The Monash University philosopher Jakob Hohwy, who is part of another Templeton-funded adversarial collaboration, sees it differently. “This goes to the philosophy of science,” he said. He points out the field is still divided over such fundamentals as the definition of consciousness, whether it is closer to thinking or feeling, and even whether self-reported results truly confound the data. For Hohwy, this kind of collaborative effort is the way to move forward. “We will find out as we go along in exactly this type of adversarial collaboration,” he said.
Others, like the computational neuroscientist Megan Peters of the University of California, Irvine, bristled at media coverage that reported the results as a two-horse race between GNWT and IIT rather than a field with multiple contenders. Instead of focusing on winners and losers, Peters said, it’s important to see that science advances by learning from each experimental hurdle. (Having attended the proceedings that night, however, I can attest that the event was arranged to resemble a sporting event.)
Still, Peters remains a fan of adversarial collaborations.

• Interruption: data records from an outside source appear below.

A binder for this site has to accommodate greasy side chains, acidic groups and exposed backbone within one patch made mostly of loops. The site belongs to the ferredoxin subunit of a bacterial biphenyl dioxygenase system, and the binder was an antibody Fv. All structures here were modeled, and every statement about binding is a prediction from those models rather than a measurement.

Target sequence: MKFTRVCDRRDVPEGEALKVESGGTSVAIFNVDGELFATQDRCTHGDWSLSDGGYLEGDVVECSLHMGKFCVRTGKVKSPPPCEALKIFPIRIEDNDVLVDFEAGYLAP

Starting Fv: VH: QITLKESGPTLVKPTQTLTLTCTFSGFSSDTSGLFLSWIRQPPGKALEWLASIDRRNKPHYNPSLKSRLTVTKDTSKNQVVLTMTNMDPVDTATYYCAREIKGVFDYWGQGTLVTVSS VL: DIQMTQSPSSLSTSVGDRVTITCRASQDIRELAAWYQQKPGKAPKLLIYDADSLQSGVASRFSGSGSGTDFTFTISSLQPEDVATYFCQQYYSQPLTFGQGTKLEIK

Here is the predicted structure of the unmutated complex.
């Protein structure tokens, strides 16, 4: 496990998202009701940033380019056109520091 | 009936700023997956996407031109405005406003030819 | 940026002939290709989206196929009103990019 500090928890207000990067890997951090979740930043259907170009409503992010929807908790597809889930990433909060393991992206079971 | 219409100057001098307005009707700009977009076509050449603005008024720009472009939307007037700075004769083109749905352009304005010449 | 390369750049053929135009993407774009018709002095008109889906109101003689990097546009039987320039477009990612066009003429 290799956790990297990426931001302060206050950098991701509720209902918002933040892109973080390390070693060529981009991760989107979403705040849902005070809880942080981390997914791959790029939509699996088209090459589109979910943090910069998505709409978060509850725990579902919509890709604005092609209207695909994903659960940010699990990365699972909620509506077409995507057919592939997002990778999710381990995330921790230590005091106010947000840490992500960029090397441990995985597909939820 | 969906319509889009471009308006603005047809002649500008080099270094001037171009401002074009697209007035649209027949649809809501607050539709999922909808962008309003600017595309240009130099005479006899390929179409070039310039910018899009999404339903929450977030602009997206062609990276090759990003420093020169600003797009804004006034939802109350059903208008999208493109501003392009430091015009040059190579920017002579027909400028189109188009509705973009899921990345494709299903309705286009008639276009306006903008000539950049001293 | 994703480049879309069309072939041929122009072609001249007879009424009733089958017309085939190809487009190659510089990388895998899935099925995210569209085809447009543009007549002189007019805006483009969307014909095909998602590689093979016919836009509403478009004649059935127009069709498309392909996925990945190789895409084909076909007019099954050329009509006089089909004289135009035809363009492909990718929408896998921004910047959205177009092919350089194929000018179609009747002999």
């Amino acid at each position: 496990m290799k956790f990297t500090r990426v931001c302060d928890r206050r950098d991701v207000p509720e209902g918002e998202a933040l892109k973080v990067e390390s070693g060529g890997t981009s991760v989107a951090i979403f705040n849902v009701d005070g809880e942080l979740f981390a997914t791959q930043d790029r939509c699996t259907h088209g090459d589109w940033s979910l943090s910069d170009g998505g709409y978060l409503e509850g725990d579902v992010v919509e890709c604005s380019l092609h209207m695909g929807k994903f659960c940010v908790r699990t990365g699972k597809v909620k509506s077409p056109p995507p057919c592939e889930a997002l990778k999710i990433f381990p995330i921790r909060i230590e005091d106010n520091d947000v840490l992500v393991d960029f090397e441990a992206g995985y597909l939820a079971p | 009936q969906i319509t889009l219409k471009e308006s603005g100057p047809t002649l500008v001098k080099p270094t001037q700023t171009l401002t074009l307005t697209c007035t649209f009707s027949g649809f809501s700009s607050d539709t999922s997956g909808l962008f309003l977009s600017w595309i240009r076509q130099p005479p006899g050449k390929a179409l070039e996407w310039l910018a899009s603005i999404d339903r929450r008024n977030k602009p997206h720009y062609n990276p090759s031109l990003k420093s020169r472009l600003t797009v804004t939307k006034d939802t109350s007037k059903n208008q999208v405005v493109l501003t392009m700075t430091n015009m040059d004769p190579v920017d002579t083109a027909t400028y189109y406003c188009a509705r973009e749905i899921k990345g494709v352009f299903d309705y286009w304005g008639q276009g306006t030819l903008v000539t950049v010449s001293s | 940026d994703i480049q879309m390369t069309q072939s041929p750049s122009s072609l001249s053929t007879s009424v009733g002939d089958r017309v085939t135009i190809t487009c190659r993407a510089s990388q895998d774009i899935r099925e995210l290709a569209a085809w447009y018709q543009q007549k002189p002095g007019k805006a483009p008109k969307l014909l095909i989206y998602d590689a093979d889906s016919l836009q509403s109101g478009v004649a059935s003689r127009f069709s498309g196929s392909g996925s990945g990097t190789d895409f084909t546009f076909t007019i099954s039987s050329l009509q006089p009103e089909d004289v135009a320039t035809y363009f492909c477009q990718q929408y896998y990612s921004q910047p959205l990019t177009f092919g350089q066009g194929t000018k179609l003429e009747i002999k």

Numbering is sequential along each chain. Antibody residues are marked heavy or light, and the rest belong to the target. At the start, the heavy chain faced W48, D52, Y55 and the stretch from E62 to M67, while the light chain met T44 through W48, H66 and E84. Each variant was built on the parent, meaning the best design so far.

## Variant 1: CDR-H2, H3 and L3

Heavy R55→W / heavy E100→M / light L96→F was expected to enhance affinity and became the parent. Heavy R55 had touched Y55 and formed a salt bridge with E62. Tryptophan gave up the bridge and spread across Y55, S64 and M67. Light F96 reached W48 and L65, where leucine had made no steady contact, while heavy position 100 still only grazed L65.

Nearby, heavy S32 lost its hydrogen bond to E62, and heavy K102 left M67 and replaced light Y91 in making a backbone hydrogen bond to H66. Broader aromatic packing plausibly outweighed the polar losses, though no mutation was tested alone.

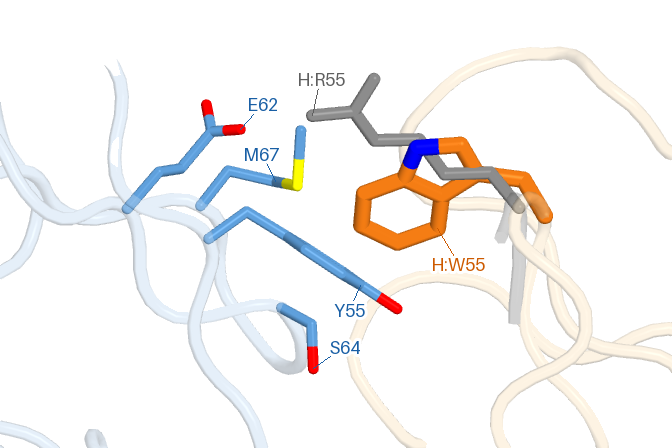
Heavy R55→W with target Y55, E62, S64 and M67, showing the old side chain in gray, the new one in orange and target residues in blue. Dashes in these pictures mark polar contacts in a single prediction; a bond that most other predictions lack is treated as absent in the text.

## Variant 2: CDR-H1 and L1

During the Covid-19 lockdown, she was inspired by the Templeton process to help organize a series of workshops hosted by the Cognitive Computational Neuroscience conference. In these “generative adversarial collaborations,” researchers engaged in robust debate. “Watching the teams chew on stuff was instructive,” she said.
The first adversarial collaboration on consciousness may not have succeeded in winnowing out any theories from the field. But it did force theorists to make more tangible predictions, and it made experimentalists work out new techniques. “The findings of the collaboration remain extremely valuable,” wrote the University of Sussex neuroscientist Anil Seth in a commentary after the June event. “They will push forward the development of both IIT and [GNWT] — and other theories of consciousness, too — by providing new constraints and new explanatory targets.”
For Melloni, the fact that the adversaries have not changed their minds does not detract from the value of the process. “As Kahneman says, people don’t change their mind, yet the way they react to the challenges makes their theory progress or degenerate,” she said. “If the latter, [then] over time the theory ‘dies’ and scientists abandon it.”
Corrections added August 24, 2023:
A missing paragraph describing the adversarial collaborations arising from the workshop, including one for testing HOTs and first order theories, was restored. Also, some details of the descriptions of the experiments that the adversarial collaboration developed for testing GNWT against IIT were clarified.